In La tirannide in Grecia antica, Filippo Canali de Rossi offers a brief survey of Greek tyranny, with special emphasis on Athens and Corinth, and argues that tyranny emerged as the result of gradual development out of aristocracy.
De Rossi traces the discussions of tyranny in Thucydides and Aristotle before proceeding to discussions of tyranny more generally at Athens and Corinth. Subsequently, de Rossi focuses on the tyrannies of Pisistratus and Cypselus, almost as case-studies of tyranny generally, and balances, in his consideration of Athens, discussion of more historical and more theoretical questions, such as the chronology of the Pisistradids and how tyrants remain in power, respectively, with the goal of resolving these more theoretical questions, to the extent possible, through consideration of the historical record.

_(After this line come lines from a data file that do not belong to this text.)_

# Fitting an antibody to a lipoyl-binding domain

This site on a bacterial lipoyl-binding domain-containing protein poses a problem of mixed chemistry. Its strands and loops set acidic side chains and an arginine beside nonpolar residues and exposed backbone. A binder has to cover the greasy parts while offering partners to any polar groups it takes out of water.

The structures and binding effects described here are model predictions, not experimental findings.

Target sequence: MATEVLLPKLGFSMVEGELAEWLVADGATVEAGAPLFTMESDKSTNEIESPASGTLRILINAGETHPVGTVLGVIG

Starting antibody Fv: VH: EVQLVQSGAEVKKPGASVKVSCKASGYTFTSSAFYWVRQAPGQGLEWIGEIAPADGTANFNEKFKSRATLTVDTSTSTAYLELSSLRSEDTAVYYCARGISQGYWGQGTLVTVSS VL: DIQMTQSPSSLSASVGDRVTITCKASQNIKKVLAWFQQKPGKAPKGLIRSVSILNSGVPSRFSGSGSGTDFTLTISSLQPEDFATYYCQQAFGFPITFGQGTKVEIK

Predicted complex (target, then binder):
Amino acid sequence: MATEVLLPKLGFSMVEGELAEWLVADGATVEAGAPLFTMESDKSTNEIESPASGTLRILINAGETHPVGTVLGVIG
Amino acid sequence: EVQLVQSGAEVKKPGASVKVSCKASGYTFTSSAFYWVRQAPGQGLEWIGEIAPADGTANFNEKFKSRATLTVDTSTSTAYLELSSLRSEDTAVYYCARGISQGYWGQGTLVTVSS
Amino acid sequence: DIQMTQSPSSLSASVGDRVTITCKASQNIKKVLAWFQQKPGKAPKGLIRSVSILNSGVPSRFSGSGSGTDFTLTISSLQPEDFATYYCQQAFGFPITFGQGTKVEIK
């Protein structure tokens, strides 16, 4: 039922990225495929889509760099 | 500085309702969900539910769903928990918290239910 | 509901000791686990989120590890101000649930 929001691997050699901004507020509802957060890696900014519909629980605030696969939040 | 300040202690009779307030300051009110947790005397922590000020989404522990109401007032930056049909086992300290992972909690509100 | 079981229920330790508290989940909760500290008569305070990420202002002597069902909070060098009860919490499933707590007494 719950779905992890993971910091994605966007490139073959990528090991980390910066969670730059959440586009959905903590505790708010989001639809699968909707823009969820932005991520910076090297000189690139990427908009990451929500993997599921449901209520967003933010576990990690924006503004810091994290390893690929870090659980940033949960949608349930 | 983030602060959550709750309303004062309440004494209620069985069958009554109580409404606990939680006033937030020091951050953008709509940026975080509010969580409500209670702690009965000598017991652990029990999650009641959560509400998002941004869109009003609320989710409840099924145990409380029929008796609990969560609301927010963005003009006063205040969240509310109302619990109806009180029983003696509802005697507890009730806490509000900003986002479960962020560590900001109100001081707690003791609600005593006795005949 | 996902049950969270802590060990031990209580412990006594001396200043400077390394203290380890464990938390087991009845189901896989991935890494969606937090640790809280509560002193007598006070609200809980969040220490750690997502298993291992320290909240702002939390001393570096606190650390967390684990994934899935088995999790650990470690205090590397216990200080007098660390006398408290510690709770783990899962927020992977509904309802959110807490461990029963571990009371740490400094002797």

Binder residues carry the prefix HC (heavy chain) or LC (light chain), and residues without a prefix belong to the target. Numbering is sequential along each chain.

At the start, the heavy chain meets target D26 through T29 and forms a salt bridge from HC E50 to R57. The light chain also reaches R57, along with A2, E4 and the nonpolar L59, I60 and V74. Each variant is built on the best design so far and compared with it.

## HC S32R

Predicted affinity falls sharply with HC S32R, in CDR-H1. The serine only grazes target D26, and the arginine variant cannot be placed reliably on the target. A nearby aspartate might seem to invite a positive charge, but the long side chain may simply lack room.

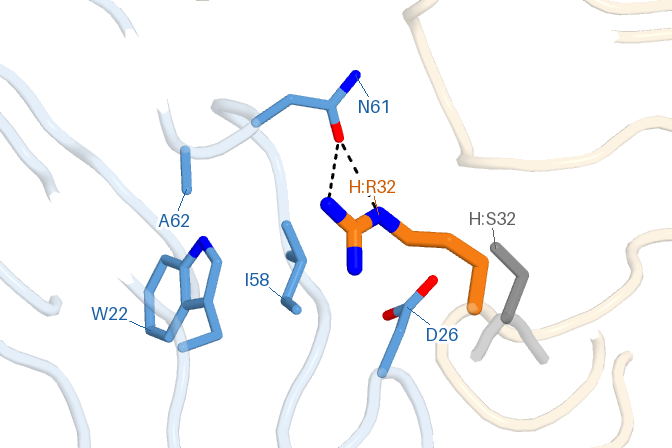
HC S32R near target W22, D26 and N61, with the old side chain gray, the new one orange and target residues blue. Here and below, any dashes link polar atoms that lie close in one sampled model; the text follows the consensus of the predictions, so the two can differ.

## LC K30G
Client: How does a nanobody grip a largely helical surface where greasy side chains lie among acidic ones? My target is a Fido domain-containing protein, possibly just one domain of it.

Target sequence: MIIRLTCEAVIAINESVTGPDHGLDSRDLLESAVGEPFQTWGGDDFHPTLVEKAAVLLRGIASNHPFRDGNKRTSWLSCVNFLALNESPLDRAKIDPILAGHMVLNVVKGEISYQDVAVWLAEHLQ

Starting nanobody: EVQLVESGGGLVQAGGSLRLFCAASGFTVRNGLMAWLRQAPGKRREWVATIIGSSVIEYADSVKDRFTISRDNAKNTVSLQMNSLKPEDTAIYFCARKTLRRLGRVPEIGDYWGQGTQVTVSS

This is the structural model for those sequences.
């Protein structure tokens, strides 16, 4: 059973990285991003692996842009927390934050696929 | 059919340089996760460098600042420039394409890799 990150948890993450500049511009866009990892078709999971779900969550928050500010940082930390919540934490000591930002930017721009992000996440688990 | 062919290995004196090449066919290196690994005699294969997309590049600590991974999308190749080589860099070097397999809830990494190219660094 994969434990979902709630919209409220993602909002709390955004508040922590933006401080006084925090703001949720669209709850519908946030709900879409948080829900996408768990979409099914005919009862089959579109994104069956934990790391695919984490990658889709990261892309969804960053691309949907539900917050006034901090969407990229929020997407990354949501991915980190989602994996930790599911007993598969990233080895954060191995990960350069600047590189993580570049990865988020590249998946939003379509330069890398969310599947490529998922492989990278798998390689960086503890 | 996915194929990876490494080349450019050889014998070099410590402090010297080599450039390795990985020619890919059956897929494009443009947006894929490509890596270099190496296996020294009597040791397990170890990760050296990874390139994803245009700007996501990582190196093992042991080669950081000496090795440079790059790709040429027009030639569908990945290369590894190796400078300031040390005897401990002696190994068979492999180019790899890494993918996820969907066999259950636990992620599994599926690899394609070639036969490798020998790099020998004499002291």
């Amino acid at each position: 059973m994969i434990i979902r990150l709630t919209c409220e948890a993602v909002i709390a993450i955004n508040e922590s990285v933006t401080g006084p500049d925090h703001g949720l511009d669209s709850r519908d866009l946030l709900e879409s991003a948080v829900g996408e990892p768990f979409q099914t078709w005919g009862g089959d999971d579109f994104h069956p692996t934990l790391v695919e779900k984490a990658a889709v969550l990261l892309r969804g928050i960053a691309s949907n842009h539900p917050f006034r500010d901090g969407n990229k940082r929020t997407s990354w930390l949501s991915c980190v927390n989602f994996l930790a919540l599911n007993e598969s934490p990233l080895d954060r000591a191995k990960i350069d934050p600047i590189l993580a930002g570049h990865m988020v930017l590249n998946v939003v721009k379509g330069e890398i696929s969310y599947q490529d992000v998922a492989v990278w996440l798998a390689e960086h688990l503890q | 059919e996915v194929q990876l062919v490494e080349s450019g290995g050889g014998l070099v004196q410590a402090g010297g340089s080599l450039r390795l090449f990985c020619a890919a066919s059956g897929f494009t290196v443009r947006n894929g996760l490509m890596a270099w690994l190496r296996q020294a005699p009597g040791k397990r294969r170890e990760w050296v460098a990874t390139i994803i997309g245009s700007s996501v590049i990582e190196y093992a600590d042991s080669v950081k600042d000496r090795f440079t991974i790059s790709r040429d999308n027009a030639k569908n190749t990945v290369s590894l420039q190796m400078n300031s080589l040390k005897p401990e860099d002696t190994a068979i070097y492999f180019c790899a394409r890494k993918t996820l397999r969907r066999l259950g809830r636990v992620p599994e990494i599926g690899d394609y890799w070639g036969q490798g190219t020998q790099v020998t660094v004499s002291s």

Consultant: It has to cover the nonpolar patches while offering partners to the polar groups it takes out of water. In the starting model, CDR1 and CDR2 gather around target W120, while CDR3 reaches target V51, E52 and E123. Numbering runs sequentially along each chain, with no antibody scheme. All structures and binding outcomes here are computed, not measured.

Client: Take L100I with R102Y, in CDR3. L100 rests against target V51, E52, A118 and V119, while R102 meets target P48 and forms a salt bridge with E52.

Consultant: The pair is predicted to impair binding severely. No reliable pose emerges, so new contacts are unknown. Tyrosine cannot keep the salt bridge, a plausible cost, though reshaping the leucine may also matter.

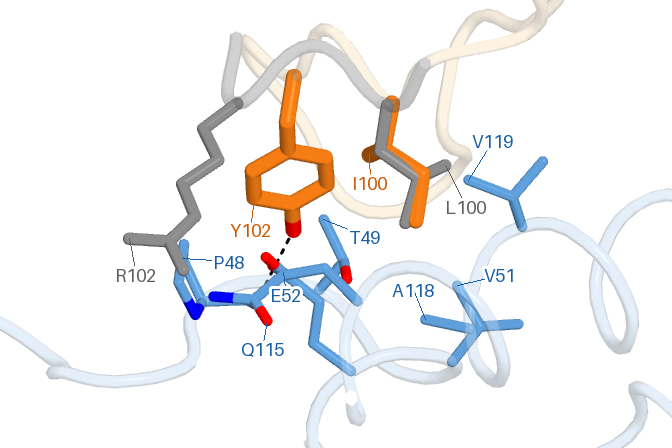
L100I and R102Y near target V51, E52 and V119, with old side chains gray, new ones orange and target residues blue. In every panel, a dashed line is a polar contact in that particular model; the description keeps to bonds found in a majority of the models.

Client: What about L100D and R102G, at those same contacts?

De Rossi’s discussion of tyranny at Corinth is more ample than his discussion of tyranny at Athens. It focuses not just on tyranny proper, but offers a wide-ranging consideration of aspects of economic and political life at Corinth, with exploration of such topics as commerce, sacred prostitution, shipping and navigation, and Corinth’s commercial relations with the Near East and Italy. De Rossi devotes considerable attention to the history of Corinth prior to Cypselus. In order to show a degree of continuity between the Corinth of Cypselus and that prior, de Rossi addresses the chronology of the rulers of Corinth prior to Cypselus, Corinth’s archaeological record, to the extent that it is useful to this inquiry, and Corinth’s place in myth and the Dorian invasion.
Subject to expansion in a contemplated second volume on Greek tyranny (x) and not organized into chapters or precisely defined subdivisions, de Rossi’s book is, by his own admission, prone to digression and does not always partake of a systematic, logical organization or structuring (“la trattazione mantiene un filo logico non sistematico, aperto alle digressioni….” [x]). De Rossi’s assessment of his work is accurate. The book makes many interesting observations, but is not always as focused as possible. Given the book’s emphases, scholars interested in Corinth may find the book more engaging than scholars of tyranny generally. In, approximately, the second half of the book, de Rossi’s discussion of the relation between Corinth’s history prior to Cypselus and myth becomes the dominant focus of the book, almost, at times, to the exclusion of discussion of tyranny itself.